Me, Sheindlia Krishtal, and my sister Faina Krishtal. Photo taken during a birthday celebration. Kiev, 1952.

In 1954 our son Yura was born. We had no comforts: no gas or running water. My sister Faina managed to exchange our room in the basement for a 12-square-meter room on the corner of Saksaganskogo and Tarasovskaya Street, one of the central neighborhoods in Kiev (central districts of towns are more prestigious to live at due to more extensive infrastructure, public transportation, closeness to work, etc.). Later she received a room in a communal apartment on Kirov Street and we got her room in Saksaganskogo Street.

This was the period of persecution of Jews, but we couldn't speak our mind, even though we understood that there was much injustice.

Young journalists came to work at our newspaper. They were very young people that had a long road ahead of them to accumulate some experience, but they brought in national rows that I couldn't make peace with. Our editor was an anti-Semite and wished to get rid of me. I complained to the Central Committee of Komsomol - they knew me and I needed their protection. I stayed at work, but I lost my position as head of department. A University graduate held my position, but I had to do all the work by myself. We hired a babysitter for our son - a very nice woman, but she quit. We hired another one, but she wasn't quite suitable and we decided that it was better for me to quit work and stay at home. My husband kept his job, because he was a veteran of the war and had worked for this newspaper for many years. I became a part-time correspondent in 1955 for the "Socialist Culture" and "Pravda" newspapers.

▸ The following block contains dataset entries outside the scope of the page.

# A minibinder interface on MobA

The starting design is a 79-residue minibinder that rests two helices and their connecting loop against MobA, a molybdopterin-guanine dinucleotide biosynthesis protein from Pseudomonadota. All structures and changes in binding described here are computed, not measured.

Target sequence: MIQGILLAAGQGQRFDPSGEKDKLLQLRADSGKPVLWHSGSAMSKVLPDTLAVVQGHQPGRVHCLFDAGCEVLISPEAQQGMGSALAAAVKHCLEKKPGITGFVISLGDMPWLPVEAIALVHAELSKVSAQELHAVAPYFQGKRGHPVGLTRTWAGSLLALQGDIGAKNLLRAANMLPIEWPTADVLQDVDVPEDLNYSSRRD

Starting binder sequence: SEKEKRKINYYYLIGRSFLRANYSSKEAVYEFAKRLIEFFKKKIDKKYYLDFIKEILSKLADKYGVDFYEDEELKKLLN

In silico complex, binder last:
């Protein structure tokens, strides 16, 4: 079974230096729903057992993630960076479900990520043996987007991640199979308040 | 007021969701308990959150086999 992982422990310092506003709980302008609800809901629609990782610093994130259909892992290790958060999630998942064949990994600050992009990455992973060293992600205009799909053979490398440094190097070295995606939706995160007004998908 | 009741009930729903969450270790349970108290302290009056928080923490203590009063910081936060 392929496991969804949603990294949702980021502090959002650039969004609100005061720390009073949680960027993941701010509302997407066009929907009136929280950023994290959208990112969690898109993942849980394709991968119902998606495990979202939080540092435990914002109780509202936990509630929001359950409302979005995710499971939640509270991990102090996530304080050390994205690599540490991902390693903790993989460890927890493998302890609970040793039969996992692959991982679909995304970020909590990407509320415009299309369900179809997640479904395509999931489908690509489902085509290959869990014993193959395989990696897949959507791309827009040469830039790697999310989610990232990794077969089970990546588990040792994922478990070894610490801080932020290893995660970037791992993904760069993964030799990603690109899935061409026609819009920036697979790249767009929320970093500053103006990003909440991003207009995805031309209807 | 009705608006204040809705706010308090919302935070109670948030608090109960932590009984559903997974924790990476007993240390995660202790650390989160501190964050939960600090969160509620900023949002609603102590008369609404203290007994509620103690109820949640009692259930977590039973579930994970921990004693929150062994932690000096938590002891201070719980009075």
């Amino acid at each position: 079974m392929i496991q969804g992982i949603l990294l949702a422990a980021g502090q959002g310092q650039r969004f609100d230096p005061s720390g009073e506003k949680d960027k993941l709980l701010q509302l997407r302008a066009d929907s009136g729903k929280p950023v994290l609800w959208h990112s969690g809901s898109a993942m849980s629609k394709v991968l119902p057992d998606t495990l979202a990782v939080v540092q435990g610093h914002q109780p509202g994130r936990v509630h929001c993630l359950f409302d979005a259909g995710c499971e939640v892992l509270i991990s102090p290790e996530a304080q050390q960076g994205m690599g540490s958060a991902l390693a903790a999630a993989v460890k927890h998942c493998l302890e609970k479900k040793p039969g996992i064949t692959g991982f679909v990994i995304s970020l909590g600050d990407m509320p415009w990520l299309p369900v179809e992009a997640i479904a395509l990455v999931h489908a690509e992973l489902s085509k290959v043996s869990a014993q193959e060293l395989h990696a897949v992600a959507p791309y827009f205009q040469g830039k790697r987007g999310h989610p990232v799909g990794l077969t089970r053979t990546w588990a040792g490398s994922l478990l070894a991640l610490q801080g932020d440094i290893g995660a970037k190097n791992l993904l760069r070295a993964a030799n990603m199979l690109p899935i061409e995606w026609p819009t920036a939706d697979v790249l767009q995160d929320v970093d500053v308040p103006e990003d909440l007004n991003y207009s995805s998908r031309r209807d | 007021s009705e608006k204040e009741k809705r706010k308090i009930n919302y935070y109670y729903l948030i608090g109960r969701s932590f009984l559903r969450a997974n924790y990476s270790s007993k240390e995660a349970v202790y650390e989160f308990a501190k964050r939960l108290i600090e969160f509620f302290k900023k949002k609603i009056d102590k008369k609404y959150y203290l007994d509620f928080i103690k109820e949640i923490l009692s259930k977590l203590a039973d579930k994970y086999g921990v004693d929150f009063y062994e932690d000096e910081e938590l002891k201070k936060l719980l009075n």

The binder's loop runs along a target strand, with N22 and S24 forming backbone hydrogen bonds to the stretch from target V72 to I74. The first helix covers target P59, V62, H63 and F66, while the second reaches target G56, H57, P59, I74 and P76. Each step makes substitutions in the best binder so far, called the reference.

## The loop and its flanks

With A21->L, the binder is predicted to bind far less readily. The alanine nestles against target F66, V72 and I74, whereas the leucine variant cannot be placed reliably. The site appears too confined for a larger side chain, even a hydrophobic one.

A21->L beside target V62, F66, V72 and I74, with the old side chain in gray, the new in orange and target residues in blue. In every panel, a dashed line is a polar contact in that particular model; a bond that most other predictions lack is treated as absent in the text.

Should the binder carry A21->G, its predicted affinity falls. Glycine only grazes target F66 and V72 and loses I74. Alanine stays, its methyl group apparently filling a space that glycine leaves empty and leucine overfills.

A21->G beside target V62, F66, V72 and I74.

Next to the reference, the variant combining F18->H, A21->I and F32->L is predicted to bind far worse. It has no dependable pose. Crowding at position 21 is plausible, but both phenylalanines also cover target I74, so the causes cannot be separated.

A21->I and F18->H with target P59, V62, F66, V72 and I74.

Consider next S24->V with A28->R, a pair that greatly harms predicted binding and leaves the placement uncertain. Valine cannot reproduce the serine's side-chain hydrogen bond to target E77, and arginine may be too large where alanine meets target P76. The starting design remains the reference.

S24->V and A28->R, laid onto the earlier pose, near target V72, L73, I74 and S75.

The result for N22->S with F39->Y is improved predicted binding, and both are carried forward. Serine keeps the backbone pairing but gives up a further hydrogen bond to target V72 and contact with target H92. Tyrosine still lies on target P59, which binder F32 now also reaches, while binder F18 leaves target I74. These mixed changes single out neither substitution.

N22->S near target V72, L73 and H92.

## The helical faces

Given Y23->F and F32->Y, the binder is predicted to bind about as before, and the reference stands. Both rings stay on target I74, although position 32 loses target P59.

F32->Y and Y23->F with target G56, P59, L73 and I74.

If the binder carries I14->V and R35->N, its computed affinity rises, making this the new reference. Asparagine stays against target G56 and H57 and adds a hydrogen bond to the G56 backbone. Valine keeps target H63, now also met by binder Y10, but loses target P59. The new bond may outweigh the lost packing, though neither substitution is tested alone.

The "Rabochaya Gazette", where worked my husband, became a trade union organ and they began to build a house for their employees on Vinnitskaya Street. In 1962 we received a two-room apartment on the 1st floor in this home. We were so happy to have an apartment of our own - and the neighborhood was very nice, quiet, green and located near the center of the city.

I worked part-time for almost 9 years. It was convenient - my husband often went on business trips and I stayed at home to look after our son. I used to write at night. When our son went to the 2nd form at school I went to work for "Sviatoshinskaya Gazette": I was a corrector, editor, correspondent and I also went on business trips. Our friends visited us sometimes - we had tea and various discussions. We didn't celebrate Soviet holidays - we usually worked on these days, and, besides, they weren't that important to my husband and me. My husband and I went to theaters, cinema and read foreign and Russian classical books.